The Occupational Safety and Health Administration (OSHA) should establish federal workplace standards regarding ventilation, appropriate personal protective equipment (PPE), physical distancing, and other basic public health precautions in anticipation of future surges in COVID-19 infections, according to a group of public health experts.
In a report titled “Getting to and Sustaining the Next Normal: A Roadmap for Living with COVID,” the group laid out a series of workplace safety strategic goals for OSHA, the Centers for Disease Control and Prevention (CDC), and the National Institute for Occupational Safety and Health (NIOSH).
The report’s authors included Ezekiel J. Emanuel, a former member of President Joe Biden’s transition COVID-19 advisory panel, and Rick A. Bright, former director of the Biomedical Advanced Research and Development Authority (BARDA).
“Failure to control workplace exposures has wreaked havoc on the workforce,” the group says. “The results have been catastrophic for many who cannot work remotely.”
The group called on OSHA to update its employer guidance and internal enforcement directives to emphasize the importance of aerosol transmission of SARS-CoV-2 (the virus that causes COVID-19). The agency should stress the need for employers to implement a comprehensive, layered approach to limiting workplace exposures, including effective ventilation and air filtration and appropriate respiratory protection.
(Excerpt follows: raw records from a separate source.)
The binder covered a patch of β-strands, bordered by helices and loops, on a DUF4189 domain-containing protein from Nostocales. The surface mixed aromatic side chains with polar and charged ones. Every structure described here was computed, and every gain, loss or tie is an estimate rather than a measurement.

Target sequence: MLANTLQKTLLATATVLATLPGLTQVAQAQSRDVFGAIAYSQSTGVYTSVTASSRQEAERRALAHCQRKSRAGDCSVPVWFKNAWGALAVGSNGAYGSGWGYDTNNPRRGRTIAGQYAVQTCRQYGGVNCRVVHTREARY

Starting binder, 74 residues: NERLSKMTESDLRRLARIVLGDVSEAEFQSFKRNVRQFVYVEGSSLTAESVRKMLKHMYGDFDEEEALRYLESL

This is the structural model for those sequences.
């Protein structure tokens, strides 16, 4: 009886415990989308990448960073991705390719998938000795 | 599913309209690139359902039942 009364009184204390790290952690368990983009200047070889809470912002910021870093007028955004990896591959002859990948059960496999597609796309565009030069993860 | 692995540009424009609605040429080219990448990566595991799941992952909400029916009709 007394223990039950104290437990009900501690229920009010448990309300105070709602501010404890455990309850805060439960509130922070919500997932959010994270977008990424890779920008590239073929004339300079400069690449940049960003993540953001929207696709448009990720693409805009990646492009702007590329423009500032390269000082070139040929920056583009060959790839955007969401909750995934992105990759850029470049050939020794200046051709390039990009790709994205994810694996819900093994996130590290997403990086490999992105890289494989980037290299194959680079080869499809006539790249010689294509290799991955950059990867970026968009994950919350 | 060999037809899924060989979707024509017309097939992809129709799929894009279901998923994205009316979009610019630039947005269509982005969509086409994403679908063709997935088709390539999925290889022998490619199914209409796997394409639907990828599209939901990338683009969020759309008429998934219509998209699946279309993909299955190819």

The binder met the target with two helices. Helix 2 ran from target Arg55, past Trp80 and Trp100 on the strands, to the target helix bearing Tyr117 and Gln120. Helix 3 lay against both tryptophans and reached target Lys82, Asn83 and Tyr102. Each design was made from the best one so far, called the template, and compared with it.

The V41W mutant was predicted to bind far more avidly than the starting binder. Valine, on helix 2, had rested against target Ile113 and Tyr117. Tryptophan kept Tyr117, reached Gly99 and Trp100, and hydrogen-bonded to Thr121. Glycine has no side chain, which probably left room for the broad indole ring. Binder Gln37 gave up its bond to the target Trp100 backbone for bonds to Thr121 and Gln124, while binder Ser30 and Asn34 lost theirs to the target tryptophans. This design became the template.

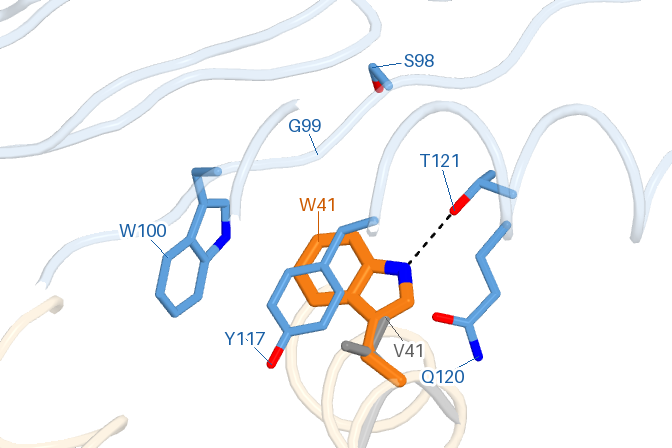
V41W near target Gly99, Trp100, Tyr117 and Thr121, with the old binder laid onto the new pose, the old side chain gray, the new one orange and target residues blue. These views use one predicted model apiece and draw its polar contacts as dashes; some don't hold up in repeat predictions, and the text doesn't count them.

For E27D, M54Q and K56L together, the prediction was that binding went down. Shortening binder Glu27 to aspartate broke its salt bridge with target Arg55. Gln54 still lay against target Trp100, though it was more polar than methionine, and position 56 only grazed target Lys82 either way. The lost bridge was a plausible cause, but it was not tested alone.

OSHA also should incorporate ventilation and air filtration requirements for indoor work environments into federal standards and employer guidance on preventing transmission of COVID-19 and other airborne infectious diseases, according to the group.
The report’s other recommendations for OSHA include:
- Requiring all establishments participating in OSHA’s Voluntary Protection Program (VPP) or Safety and Health Achievement Recognition Program (SHARP) to ensure all workers are fully vaccinated, with exceptions only for medical and religious reasons;
- Issuing new respiratory viral illness recordkeeping and reporting requirements, including employer reporting of respiratory viral clusters and outbreaks in their workplaces;
- Requiring that employers provide high-quality face coverings—N95 respirators or equivalent—to workers in high-risk environments;
- Issuing an enforcement directive clarifying that the agency’s current respiratory protection standard requires employers in high-risk industries to provide at least N95 respirators in situations in which risk of airborne infectious disease transmission is high or where indoor working conditions are crowded or public-facing; and
- Issuing an enforcement directive enabling employers to require N95 face covering use by workers not normally covered by the respiratory protection standard without triggering the need for full respiratory protection standard compliance and emphasizing that employer mitigation measures must go beyond providing respirators and include a layered approach to reducing workplace exposure risk.
The group also called for OSHA to issue a permanent COVID-19 standard covering all healthcare workplaces, including respiratory protection and ventilation requirements, and mandating medical removal protection pay if a person is required to not work because of illness. OSHA recently reopened comment on a rulemaking based on the agency’s June 21, 2021, healthcare COVID-19 emergency temporary standard (ETS).
The group recommended that OSHA also establish a permanent infectious disease standard to protect workers in health care and other industries. OSHA has an infectious disease rulemaking aimed at healthcare facilities, as well as coroners’ offices, correctional facilities, drug treatment programs, emergency response, homeless shelters, medical examiners, medical laboratories, pathologists, and mortuaries.
The report recommended that NIOSH implement a national surveillance program for occupational infectious diseases in coordination with OSHA, the Bureau of Labor Statistics, and the Council of State and Territorial Epidemiologists (CSTE). It also suggested that the CDC increase its collection of infection and vaccination data on workers employed in high-risk industries.